## WHAT THE TASK REQUIRES:
The records below must be reproduced exactly, excluding any pictures.

--- ENTRIES SHOWN Enclosed Below ---

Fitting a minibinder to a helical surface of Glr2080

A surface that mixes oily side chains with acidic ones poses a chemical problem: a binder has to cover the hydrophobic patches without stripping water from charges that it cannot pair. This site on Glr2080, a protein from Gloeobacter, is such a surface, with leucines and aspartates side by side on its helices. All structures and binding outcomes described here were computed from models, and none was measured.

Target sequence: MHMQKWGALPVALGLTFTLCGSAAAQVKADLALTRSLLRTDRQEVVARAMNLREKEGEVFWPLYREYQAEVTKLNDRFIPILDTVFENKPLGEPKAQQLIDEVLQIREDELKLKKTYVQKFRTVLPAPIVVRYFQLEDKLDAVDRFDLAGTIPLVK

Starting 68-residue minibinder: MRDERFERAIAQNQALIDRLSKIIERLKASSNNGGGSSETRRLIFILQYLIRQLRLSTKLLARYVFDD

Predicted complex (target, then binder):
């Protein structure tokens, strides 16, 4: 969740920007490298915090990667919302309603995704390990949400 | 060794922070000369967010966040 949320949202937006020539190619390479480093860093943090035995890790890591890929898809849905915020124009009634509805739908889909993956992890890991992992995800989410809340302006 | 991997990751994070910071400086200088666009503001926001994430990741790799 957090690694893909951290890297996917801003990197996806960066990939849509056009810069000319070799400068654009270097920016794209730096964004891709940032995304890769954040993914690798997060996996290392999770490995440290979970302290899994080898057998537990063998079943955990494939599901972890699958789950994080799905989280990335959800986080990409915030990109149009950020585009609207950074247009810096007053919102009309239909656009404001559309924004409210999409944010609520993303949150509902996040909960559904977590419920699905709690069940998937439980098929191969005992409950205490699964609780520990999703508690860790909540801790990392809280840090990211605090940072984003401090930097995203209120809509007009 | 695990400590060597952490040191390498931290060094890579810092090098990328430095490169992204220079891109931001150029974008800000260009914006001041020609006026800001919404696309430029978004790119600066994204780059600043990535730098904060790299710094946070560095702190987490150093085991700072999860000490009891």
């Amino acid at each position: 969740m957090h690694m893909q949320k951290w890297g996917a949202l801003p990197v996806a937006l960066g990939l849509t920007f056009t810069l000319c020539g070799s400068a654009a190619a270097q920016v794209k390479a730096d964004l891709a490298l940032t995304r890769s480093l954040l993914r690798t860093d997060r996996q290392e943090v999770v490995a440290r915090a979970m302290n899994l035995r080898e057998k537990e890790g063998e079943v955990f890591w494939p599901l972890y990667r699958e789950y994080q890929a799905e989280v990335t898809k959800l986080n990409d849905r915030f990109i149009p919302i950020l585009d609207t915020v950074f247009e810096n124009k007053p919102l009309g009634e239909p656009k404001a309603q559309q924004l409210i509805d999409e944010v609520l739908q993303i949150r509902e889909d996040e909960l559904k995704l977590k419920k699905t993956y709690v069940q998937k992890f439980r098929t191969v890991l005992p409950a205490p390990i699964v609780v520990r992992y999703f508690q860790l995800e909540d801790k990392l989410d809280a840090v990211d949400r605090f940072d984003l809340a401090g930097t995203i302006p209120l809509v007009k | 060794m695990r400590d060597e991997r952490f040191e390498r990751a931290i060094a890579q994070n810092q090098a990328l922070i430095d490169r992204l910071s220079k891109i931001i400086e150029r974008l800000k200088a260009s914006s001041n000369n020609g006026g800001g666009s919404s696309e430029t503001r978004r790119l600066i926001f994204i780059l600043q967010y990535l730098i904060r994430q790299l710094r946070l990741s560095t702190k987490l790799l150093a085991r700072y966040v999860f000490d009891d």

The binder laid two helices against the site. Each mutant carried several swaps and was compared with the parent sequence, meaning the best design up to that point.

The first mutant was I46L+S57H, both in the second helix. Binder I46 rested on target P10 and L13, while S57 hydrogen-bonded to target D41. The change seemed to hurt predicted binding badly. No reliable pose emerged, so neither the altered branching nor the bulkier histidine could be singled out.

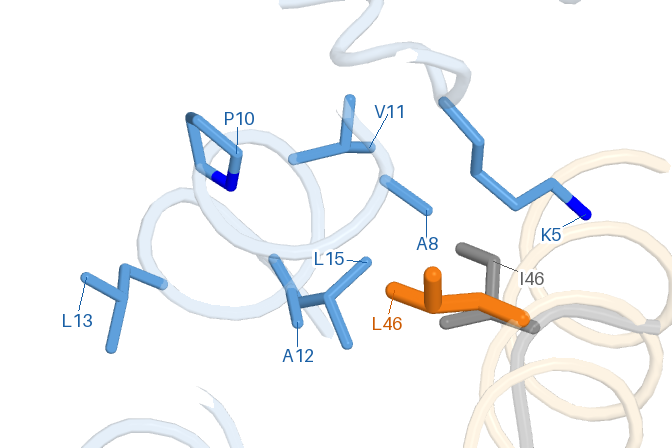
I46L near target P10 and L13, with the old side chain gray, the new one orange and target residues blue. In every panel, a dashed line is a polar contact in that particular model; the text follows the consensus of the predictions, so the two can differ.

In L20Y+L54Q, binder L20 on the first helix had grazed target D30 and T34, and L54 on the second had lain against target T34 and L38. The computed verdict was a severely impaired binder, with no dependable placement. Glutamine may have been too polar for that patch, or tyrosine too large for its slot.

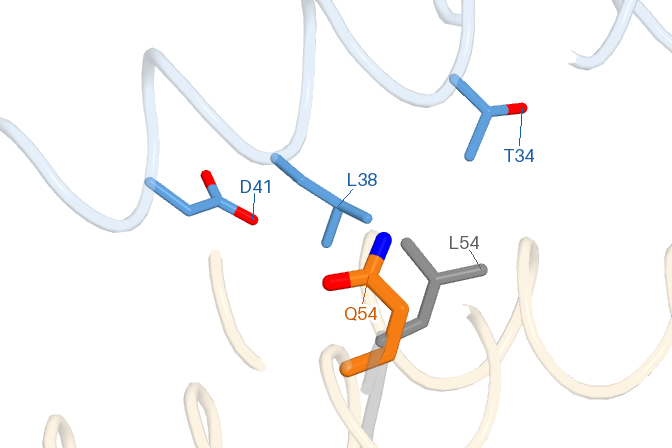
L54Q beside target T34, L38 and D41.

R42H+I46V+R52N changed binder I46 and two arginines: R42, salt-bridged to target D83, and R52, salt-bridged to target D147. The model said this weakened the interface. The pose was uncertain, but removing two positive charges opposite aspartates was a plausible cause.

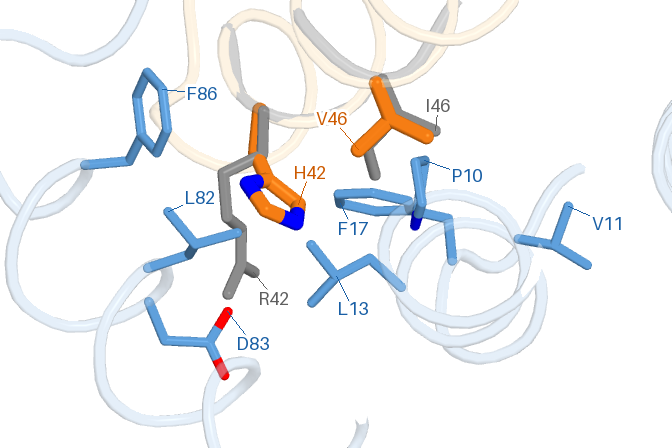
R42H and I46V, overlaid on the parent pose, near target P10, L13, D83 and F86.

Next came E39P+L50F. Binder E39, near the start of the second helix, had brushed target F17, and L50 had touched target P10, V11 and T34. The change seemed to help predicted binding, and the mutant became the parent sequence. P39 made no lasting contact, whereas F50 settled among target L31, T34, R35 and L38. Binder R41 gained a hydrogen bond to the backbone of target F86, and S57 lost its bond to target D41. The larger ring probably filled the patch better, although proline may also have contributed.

--- End of Enclosed ENTRIES SHOWN ---

## ANSWER TO THE PROBLEM:
Fitting a minibinder to a helical surface of Glr2080

A surface that mixes oily side chains with acidic ones poses a chemical problem: a binder has to cover the hydrophobic patches without stripping water from charges that it cannot pair. This site on Glr2080, a protein from Gloeobacter, is such a surface, with leucines and aspartates side by side on its helices. All structures and binding outcomes described here were computed from models, and none was measured.

Target sequence: MHMQKWGALPVALGLTFTLCGSAAAQVKADLALTRSLLRTDRQEVVARAMNLREKEGEVFWPLYREYQAEVTKLNDRFIPILDTVFENKPLGEPKAQQLIDEVLQIREDELKLKKTYVQKFRTVLPAPIVVRYFQLEDKLDAVDRFDLAGTIPLVK

Starting 68-residue minibinder: MRDERFERAIAQNQALIDRLSKIIERLKASSNNGGGSSETRRLIFILQYLIRQLRLSTKLLARYVFDD

Predicted complex (target, then binder):
């Protein structure tokens, strides 16, 4: 969740920007490298915090990667919302309603995704390990949400 | 060794922070000369967010966040 949320949202937006020539190619390479480093860093943090035995890790890591890929898809849905915020124009009634509805739908889909993956992890890991992992995800989410809340302006 | 991997990751994070910071400086200088666009503001926001994430990741790799 957090690694893909951290890297996917801003990197996806960066990939849509056009810069000319070799400068654009270097920016794209730096964004891709940032995304890769954040993914690798997060996996290392999770490995440290979970302290899994080898057998537990063998079943955990494939599901972890699958789950994080799905989280990335959800986080990409915030990109149009950020585009609207950074247009810096007053919102009309239909656009404001559309924004409210999409944010609520993303949150509902996040909960559904977590419920699905709690069940998937439980098929191969005992409950205490699964609780520990999703508690860790909540801790990392809280840090990211605090940072984003401090930097995203209120809509007009 | 695990400590060597952490040191390498931290060094890579810092090098990328430095490169992204220079891109931001150029974008800000260009914006001041020609006026800001919404696309430029978004790119600066994204780059600043990535730098904060790299710094946070560095702190987490150093085991700072999860000490009891």
């Amino acid at each position: 969740m957090h690694m893909q949320k951290w890297g996917a949202l801003p990197v996806a937006l960066g990939l849509t920007f056009t810069l000319c020539g070799s400068a654009a190619a270097q920016v794209k390479a730096d964004l891709a490298l940032t995304r890769s480093l954040l993914r690798t860093d997060r996996q290392e943090v999770v490995a440290r915090a979970m302290n899994l035995r080898e057998k537990e890790g063998e079943v955990f890591w494939p599901l972890y990667r699958e789950y994080q890929a799905e989280v990335t898809k959800l986080n990409d849905r915030f990109i149009p919302i950020l585009d609207t915020v950074f247009e810096n124009k007053p919102l009309g009634e239909p656009k404001a309603q559309q924004l409210i509805d999409e944010v609520l739908q993303i949150r509902e889909d996040e909960l559904k995704l977590k419920k699905t993956y709690v069940q998937k992890f439980r098929t191969v890991l005992p409950a205490p390990i699964v609780v520990r992992y999703f508690q860790l995800e909540d801790k990392l989410d809280a840090v990211d949400r605090f940072d984003l809340a401090g930097t995203i302006p209120l809509v007009k | 060794m695990r400590d060597e991997r952490f040191e390498r990751a931290i060094a890579q994070n810092q090098a990328l922070i430095d490169r992204l910071s220079k891109i931001i400086e150029r974008l800000k200088a260009s914006s001041n000369n020609g006026g800001g666009s919404s696309e430029t503001r978004r790119l600066i926001f994204i780059l600043q967010y990535l730098i904060r994430q790299l710094r946070l990741s560095t702190k987490l790799l150093a085991r700072y966040v999860f000490d009891d």

The binder laid two helices against the site. Each mutant carried several swaps and was compared with the parent sequence, meaning the best design up to that point.

The first mutant was I46L+S57H, both in the second helix. Binder I46 rested on target P10 and L13, while S57 hydrogen-bonded to target D41. The change seemed to hurt predicted binding badly. No reliable pose emerged, so neither the altered branching nor the bulkier histidine could be singled out.

I46L near target P10 and L13, with the old side chain gray, the new one orange and target residues blue. In every panel, a dashed line is a polar contact in that particular model; the text follows the consensus of the predictions, so the two can differ.

In L20Y+L54Q, binder L20 on the first helix had grazed target D30 and T34, and L54 on the second had lain against target T34 and L38. The computed verdict was a severely impaired binder, with no dependable placement. Glutamine may have been too polar for that patch, or tyrosine too large for its slot.

L54Q beside target T34, L38 and D41.

R42H+I46V+R52N changed binder I46 and two arginines: R42, salt-bridged to target D83, and R52, salt-bridged to target D147. The model said this weakened the interface. The pose was uncertain, but removing two positive charges opposite aspartates was a plausible cause.

R42H and I46V, overlaid on the parent pose, near target P10, L13, D83 and F86.

Next came E39P+L50F. Binder E39, near the start of the second helix, had brushed target F17, and L50 had touched target P10, V11 and T34. The change seemed to help predicted binding, and the mutant became the parent sequence. P39 made no lasting contact, whereas F50 settled among target L31, T34, R35 and L38. Binder R41 gained a hydrogen bond to the backbone of target F86, and S57 lost its bond to target D41. The larger ring probably filled the patch better, although proline may also have contributed.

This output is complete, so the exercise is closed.